I shudder and clutch my rug cleaner, "If these are your own experiences heaven help us."

"What do you mean by that?" he asks.

"Well . . . look at your villain. He’s really nuts . . . are you?" I ask much too bluntly.

"Okay, time for a little political sensitivity. The word ‘nuts’ is a terrible label, and should never be used when talking about people with mental illnesses. My villain isn’t mentally ill, he’s a sociopath, who believes that the rules of society don’t apply to him. The world is filled with sociopaths, and the ones who are smart often do quite well for themselves; most readers can probably name high-ranking politicians—from both parties--who fit this category."

"And you?" I persist, "are you a sociopath?"

"I hope not, mostly I modeled my hero after myself, giving him much of my emotional chaos following the fire."

"Did you go for help? Did you see a psychiatrist?"

"I did, and I found it profoundly useful in getting back on track. But what it taught me was that mental illness isn’t just for other people. But that under the right, or in my case very wrong, circumstances your thoughts can turn on you. And what used to be a friendly brain, as my protagonist Peter, puts it, ‘becomes an unpredictable Jack-in-the-box.’"

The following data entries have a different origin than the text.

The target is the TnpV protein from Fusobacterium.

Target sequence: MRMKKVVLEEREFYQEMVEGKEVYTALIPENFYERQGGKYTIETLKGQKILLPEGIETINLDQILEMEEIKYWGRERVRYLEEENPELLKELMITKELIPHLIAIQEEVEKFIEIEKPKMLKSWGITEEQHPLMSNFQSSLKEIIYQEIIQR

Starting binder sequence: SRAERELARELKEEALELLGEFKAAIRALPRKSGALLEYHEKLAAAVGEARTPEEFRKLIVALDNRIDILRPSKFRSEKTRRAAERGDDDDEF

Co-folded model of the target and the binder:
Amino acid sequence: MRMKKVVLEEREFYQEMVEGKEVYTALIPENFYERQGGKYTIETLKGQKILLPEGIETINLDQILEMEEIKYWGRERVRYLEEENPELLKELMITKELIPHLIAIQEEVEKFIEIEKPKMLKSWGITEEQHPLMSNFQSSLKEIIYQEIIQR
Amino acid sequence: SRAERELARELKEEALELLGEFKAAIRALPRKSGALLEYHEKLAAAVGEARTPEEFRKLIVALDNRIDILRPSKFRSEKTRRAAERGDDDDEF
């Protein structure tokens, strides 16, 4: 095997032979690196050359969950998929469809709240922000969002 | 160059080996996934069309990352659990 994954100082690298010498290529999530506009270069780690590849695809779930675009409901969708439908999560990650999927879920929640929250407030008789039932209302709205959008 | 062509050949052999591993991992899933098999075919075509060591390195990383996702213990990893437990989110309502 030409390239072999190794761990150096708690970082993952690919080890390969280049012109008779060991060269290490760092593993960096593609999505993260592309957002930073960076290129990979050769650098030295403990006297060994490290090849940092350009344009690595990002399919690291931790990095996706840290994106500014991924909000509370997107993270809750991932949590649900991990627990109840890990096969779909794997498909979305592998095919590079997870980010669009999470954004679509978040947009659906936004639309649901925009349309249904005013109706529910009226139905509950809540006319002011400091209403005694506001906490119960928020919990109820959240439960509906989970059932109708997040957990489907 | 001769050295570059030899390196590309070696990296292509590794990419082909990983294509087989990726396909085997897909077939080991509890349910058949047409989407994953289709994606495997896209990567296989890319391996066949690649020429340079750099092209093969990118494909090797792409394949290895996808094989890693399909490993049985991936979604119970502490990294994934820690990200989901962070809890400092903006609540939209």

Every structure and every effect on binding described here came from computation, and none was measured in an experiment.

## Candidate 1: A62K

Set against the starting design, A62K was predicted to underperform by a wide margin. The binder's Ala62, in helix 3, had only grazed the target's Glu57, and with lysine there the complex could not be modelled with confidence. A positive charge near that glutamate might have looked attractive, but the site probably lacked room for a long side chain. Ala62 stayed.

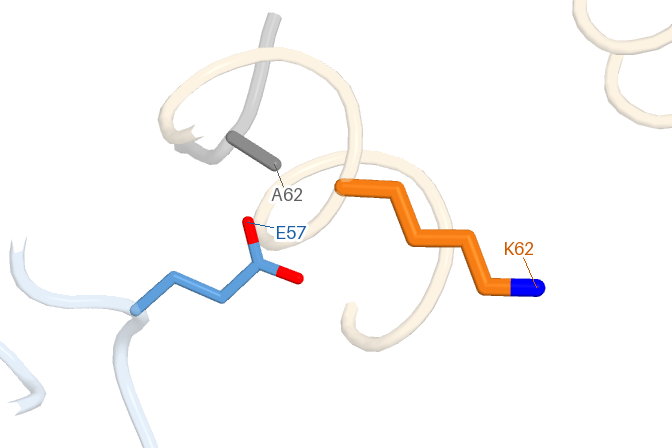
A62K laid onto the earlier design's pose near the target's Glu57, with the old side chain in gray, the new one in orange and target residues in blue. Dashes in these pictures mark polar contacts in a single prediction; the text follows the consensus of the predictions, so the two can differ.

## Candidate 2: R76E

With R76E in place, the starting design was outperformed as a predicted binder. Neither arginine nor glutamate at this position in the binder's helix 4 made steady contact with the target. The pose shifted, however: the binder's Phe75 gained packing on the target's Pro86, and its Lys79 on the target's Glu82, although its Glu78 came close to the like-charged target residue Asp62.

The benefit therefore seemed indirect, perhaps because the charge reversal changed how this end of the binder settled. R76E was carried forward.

Hmm, I wonder, but what about his villain? I need to know the truth, "you seem to specialize in the macabre aspect of life. Have you ever thought of writing about love?"

"This book does have a love story, actually two."

I choose not to argue, but recall that one of the love interests is dead. "While you write, are you getting yourself into the role?"

"Absolutely. I have to for things to be believable."

"Aha!" I say, feeling like Perry Mason about to denounce the culprit, "if that’s true, then not only do you become your hero, but the villain as well!"

"Yes," he says a bit too quietly while giving me an odd look. "What are you holding, Lisa?" he asks, having just now noticed the rug cleaner.

"Oh nothing," I push it down under the cushions.

"And why is there a baseball bat behind your chair?" he persists, while standing up.

"It makes me feel protected . . . "

"From whom?" he asks, getting uncomfortably close.

I grip the rug cleaner, but he’s too quick. He snatches it from my hand and makes a horrible tsking sound.

"Here, let me put that away for you," and as he disappears down the hallway I hear a bone-chilling laugh followed by mumbling, "hola hola hola."